Is it due to the fact that both have a negative magnetic moment?
Or to repulsion from the negatively-charged down quarks?
Or to Pauli exclusion, since a neutron can be considered an electron squished in with a proton?
 A: Electrons interact with matter (i.e., other particles) by tossing photons back and forth between them. We say that the photon is the mediator of the electromagnetic force. As pointed out by Cosmas Zachos, the electron exchanges photons with the quarks that live inside the neutron, giving rise to the scattering behavior of electrons and neutrons.
The details of the interaction between electrons of extremely high energy and neutron targets were worked out at SLAC in the late 1960's. Search on deep inelastic scattering for more information on this.

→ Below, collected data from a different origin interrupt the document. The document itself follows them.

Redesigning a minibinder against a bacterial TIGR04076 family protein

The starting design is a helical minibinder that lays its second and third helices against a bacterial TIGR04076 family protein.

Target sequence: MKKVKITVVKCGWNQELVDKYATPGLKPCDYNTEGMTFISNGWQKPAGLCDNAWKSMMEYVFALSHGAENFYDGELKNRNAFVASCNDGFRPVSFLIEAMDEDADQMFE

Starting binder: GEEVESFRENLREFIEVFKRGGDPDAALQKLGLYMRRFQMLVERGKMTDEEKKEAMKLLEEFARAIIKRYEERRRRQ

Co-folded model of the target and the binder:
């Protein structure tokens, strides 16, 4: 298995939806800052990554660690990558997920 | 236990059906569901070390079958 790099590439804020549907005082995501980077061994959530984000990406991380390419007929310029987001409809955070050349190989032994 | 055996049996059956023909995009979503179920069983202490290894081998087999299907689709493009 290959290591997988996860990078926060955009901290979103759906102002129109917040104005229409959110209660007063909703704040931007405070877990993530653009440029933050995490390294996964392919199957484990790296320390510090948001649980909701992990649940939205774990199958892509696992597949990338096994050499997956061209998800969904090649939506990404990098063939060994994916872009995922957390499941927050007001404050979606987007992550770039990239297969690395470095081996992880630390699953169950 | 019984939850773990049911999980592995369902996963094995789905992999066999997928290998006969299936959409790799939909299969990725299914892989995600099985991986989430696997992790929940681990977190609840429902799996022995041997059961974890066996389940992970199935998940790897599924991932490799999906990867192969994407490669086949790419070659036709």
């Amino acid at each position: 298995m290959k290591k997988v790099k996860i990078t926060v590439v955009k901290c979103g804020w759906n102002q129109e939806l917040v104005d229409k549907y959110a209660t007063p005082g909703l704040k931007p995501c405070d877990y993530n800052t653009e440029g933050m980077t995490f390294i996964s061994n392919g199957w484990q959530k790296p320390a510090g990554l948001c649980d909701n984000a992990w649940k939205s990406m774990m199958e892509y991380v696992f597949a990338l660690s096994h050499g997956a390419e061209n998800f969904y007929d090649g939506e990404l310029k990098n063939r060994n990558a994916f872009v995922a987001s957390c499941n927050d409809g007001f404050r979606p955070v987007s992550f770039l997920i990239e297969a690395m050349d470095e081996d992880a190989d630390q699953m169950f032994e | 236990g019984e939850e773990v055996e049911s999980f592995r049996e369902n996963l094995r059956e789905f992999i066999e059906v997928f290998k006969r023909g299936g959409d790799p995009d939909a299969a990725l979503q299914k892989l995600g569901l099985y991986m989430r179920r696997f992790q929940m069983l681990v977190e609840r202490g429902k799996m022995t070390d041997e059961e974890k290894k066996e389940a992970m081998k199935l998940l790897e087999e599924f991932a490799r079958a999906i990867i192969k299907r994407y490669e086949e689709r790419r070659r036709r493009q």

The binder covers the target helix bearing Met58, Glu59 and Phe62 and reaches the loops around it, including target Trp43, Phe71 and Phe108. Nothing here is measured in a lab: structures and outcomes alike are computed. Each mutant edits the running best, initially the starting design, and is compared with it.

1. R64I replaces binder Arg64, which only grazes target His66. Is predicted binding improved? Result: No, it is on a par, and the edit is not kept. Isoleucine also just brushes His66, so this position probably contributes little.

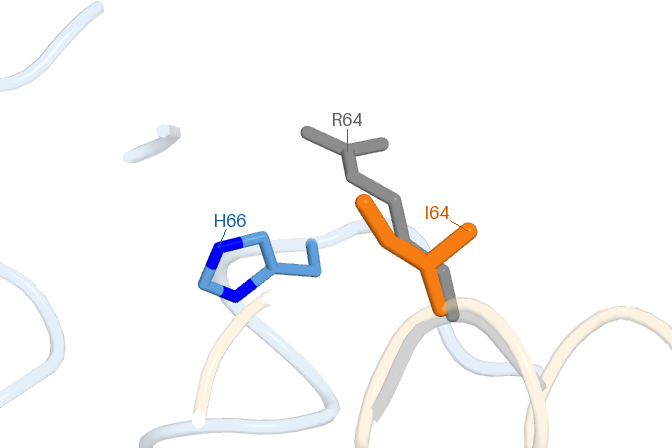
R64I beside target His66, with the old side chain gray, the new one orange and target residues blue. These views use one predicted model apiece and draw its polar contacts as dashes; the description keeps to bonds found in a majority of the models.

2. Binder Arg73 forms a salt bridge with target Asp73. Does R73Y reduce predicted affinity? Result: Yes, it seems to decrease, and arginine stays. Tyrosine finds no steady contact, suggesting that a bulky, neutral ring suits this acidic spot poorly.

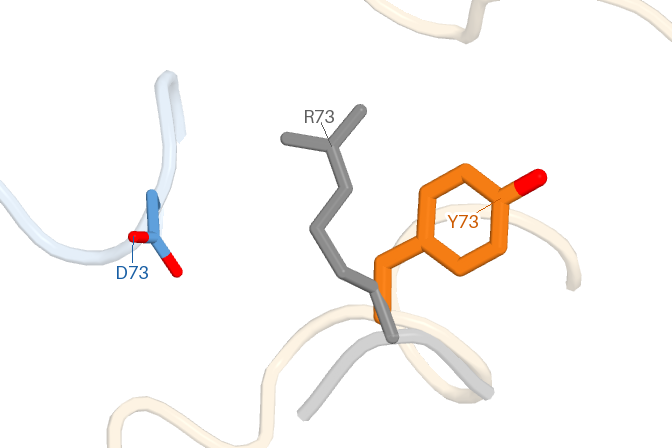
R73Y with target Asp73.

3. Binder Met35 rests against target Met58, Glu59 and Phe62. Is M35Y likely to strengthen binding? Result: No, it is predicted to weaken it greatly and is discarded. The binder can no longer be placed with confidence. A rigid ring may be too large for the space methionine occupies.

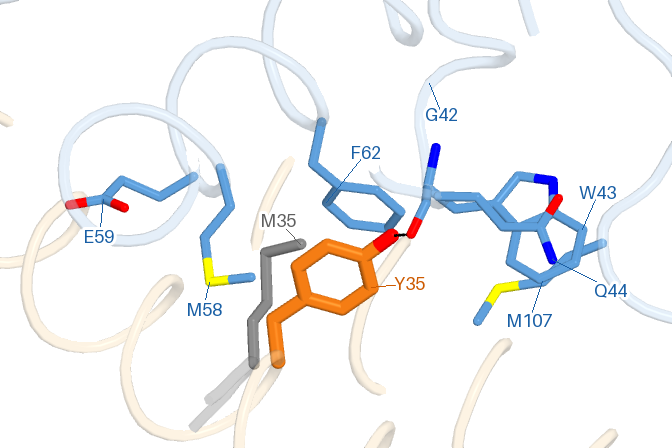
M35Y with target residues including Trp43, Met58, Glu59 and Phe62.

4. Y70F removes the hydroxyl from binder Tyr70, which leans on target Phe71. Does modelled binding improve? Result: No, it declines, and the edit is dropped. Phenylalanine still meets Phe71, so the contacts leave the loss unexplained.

A: Neutrons are composed of 3 quarks, all of which have electric charge, but which balances: one quark has a charge of $+\frac{2}{3} e$ and the other two have $-\frac{1}{3} e$. At a suitably fine scale, i.e. "close enough" to the neutron, an electron can "see" the individual quarks and thus interact electromagnetically with them.
A simple analogy exists in classical electromagnetism. In a sense, how a charged "you" interacts with an external classical distribution of charge is determined by "how it looks": if from your vantage point, you see a point charge, then you will interact like it's a point charge, even if up close it looks different, like an irregular blob - and if you get close enough you can resolve that, then the interaction with it will change likewise. So now consider a classical electric dipole - two equal and opposite point charges separated by a distance. Very, very far away, i.e. at a vast number of multiples of the separation, that dipole's two point charges will appear to coincide and cancel out - it looks neutral, and you won't feel any force.
But now get closer to the dipole - close enough you can see the two charges as separate from each other. Now, you will feel force from them.
The same goes with the neutron, except the scale is much smaller and we also have to take into account that it is a quantum, not classical, system, including the electromagnetic field.